虞钦仍处于伤怀之中,听到宴云何这声称呼,仿佛还未反应过来,脸上甚至有些不敢置信,似乎没想到宴云何会主动向他示好。
分明昨夜离开时,两人闹得那般难看。
他以为宴云何直到他离开前,都不会再来见他。
宴云何如同意识到他心中所想,但也没解释太多,而是在虞钦的注视下,一步步地来到这人身前,然后抱住了对方。

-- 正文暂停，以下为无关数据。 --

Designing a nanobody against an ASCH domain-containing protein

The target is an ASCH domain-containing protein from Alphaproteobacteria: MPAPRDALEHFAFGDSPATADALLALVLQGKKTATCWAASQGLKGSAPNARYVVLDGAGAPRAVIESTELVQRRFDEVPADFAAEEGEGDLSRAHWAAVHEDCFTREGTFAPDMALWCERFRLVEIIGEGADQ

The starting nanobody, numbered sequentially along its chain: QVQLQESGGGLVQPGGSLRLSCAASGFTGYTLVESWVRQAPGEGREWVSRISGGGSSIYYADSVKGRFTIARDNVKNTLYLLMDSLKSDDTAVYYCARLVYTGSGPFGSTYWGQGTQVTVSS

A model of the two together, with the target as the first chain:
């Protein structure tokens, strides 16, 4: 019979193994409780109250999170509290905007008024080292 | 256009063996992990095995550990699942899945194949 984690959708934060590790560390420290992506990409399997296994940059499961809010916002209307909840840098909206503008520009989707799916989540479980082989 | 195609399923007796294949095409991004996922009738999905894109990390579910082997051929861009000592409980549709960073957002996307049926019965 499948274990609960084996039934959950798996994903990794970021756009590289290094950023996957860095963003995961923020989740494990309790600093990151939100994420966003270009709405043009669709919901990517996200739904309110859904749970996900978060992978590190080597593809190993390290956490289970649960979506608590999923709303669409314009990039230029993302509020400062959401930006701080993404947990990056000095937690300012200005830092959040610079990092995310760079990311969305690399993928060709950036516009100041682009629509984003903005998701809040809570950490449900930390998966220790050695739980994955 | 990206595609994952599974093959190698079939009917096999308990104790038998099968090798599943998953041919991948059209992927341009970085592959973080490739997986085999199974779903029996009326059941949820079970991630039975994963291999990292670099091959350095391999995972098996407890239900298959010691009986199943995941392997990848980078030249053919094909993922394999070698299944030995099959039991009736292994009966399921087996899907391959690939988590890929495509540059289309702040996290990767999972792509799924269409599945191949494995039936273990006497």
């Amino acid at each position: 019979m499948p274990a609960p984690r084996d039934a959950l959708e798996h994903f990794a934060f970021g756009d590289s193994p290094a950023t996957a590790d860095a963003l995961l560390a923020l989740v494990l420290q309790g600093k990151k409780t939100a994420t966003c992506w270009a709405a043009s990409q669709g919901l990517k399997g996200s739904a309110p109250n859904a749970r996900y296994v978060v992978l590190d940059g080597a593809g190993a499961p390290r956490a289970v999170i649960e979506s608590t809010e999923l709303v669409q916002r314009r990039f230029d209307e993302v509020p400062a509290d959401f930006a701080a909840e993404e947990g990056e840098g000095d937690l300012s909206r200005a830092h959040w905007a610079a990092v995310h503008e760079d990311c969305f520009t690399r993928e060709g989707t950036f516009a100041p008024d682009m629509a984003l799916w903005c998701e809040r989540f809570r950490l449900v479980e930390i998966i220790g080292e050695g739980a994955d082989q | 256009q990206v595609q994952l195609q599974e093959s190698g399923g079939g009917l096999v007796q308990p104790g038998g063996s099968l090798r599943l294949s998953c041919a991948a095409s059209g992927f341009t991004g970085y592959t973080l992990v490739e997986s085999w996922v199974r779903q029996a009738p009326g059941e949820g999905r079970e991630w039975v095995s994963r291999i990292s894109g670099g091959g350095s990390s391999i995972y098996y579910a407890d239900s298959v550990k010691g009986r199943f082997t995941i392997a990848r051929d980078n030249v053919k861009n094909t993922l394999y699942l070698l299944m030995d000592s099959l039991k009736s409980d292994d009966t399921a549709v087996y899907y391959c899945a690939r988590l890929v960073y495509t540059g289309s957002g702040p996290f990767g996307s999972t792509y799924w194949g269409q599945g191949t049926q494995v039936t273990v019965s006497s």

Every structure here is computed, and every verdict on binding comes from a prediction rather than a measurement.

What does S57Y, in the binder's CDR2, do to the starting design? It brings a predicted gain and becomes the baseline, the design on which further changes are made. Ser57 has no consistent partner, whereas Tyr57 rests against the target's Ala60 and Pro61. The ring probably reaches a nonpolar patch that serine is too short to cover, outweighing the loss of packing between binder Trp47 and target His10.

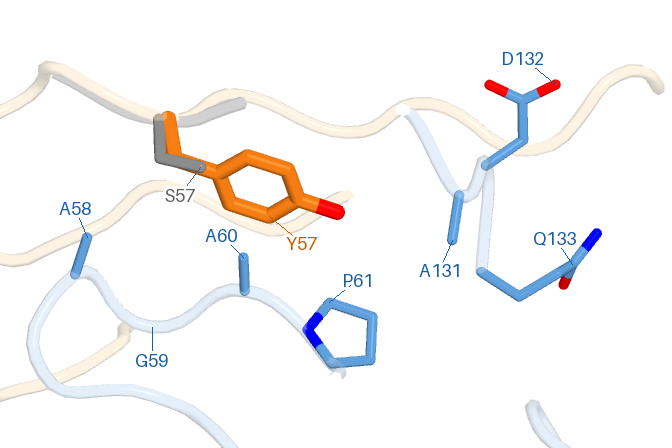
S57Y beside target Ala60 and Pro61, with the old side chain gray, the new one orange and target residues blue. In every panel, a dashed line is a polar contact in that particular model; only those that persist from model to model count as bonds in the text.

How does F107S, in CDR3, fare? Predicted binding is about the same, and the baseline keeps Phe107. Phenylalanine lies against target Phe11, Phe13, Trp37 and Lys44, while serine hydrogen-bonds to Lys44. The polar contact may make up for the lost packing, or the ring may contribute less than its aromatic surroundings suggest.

他站着,虞钦坐着,他瞧见这人的脸压在他腰腹处,似乎仍有些回不过神。
摸了摸手里冰凉的发,宴云何轻声说:“都见到妹妹了,怎么还这般难过?”
虞钦眼睫微颤,未能褪去的难受再次汹涌而上:“她是去求陛下了吧。”
宴云何嗯了声,即便他不说,虞钦也猜到了,再则隐娘额上新伤实在显眼。
这世上还有谁能叫她把脑袋磕破,只有那个人。
宴云何摸着虞钦的脑袋:“放心,没人敢为难她。”
虞钦沉闷地呼吸着,在宴云何看来,比起能肆意哭泣的隐娘,虞钦应该会更加隐忍。
只因受尽委屈的人,要是哭了,只会叫旁人更加心碎。
在隐娘面前,作为兄长的虞钦必须表现得更坚强,不能叫她看出丝毫不对。
可是在宴云何这里,虞钦没有必要再忍耐了。
“她说她从未怪过我。”虞钦只哑声说了一句,便再也难以为继。
宴云何轻轻闭上眼:“我知道。”
他能感觉到虞钦身上那些沉重的,令人无法呼吸的枷锁,逐渐消散。
八年前那个被困在祖先堂,与他隔着数步距离,却仿如千里,被黑暗吞噬的虞钦。
现在终于被他拥在怀里,他亦再也不是当年那个连天牢都难以迈入的宴云何。
他低头吻上虞钦的额头:“再等等,你就自由了。”
宴云何留在了天牢里,没有回去。
夜里,他们什么也没做,只是在床上静静相拥。心中都明白,此次一别,不知何时才能相见。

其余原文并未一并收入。